Brooks' most recent novel, Horse, (2022) is set primarily in the antebellum South, where, for a wealthy white man, a well-bred horse could serve as a testament to his affluence and prestige, the book revolves around the most important national past-time of that era, horse racing, and one special thoroughbred in particular, Lexington, who actually existed, and is still known for being the greatest stud sire in horse-racing history. 

More importantly for me, however, this novel highlights the previously unacknowledged and significant roles played by enslaved black groomsmen and trainers. Brooks sheds light on what their experiences may have been like through the characters of Harry Lewis and his sensitive son, Jarret, who forms a deep bond of compassion and trust from birth to death with Lexington, even as the complicated arc of his own life plays out. 

Two other stories are set in parallel to this main thread, one in the recent twenty-first century, which involves a Nigerian-American art historian who rescues a discarded painting of a horse that fires his interest in equine art, and an Aussie osteologist, Jess, who is simultaneously articulating Lexington's skeleton at the Smithsonian.

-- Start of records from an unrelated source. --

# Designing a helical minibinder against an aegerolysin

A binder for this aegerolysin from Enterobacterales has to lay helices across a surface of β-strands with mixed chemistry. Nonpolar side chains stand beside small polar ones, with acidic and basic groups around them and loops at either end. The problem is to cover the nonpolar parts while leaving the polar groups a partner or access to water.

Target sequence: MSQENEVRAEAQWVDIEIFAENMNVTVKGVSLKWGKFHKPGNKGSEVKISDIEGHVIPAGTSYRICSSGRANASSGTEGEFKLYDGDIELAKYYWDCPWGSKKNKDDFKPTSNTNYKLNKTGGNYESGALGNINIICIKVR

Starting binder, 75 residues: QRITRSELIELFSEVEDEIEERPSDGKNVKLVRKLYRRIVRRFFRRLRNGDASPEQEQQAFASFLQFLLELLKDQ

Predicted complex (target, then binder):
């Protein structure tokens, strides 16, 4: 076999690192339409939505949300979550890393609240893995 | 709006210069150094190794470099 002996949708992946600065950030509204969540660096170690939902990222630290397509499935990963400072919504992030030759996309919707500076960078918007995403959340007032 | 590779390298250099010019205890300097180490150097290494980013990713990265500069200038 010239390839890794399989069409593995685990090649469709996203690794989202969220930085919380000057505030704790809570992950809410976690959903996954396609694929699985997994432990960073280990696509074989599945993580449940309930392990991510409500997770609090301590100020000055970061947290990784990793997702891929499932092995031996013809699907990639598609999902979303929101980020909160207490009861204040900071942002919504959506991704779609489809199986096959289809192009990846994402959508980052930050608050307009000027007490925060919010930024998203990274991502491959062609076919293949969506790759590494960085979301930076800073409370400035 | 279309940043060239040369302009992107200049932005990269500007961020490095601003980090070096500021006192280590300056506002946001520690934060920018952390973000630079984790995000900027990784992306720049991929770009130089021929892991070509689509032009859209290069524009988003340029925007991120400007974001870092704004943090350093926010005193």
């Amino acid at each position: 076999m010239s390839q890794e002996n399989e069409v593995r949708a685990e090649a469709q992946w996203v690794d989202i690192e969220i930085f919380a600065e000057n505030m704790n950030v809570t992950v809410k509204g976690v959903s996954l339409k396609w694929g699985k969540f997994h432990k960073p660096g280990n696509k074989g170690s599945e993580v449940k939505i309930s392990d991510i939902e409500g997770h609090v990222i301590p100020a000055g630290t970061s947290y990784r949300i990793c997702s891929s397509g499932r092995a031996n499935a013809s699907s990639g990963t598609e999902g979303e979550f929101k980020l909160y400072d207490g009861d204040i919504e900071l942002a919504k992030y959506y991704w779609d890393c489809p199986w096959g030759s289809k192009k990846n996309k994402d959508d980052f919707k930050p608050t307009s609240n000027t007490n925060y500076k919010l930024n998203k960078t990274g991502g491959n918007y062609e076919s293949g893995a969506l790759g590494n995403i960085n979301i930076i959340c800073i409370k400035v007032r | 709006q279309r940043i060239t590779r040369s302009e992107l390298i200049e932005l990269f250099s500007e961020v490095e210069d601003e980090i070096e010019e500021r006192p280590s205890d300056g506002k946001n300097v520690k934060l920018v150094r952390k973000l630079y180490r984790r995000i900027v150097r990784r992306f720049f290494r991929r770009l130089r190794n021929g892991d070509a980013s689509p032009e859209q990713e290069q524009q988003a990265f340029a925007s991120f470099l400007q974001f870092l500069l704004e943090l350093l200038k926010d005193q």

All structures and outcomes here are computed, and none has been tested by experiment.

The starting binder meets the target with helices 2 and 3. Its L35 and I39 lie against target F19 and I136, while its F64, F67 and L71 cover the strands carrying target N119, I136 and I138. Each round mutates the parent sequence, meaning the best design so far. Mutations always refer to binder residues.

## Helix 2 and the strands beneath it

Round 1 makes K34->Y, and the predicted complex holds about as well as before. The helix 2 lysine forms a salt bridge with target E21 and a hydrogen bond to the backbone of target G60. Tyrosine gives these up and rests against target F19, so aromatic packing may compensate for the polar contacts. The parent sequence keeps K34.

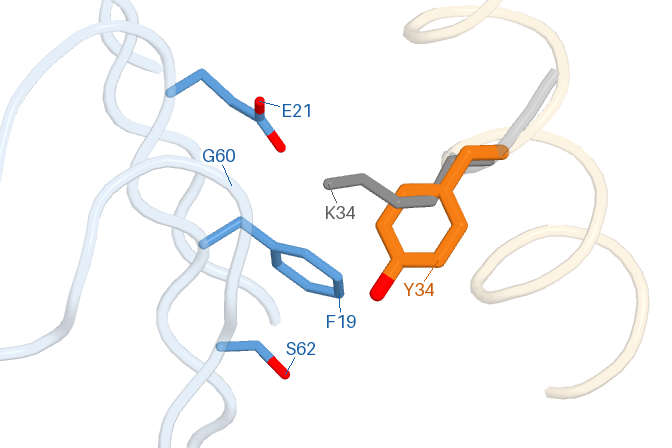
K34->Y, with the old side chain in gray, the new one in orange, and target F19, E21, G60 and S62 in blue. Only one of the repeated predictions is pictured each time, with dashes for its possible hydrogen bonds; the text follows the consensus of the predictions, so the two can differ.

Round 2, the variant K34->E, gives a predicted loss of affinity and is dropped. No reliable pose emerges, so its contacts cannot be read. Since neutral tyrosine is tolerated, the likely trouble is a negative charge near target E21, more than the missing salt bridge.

In addition, Brooks takes us to New York and the art world of the 1950s, where the same painting holds a place of importance in the life of the first female art curator of that era.

How all these characters and threads interweave and inform each other is something you'll have to read Horse to discover. I encourage you to do so, particularly if you want to see issues of racism and discrimination explored in an unusual, enlightening, and memorable way.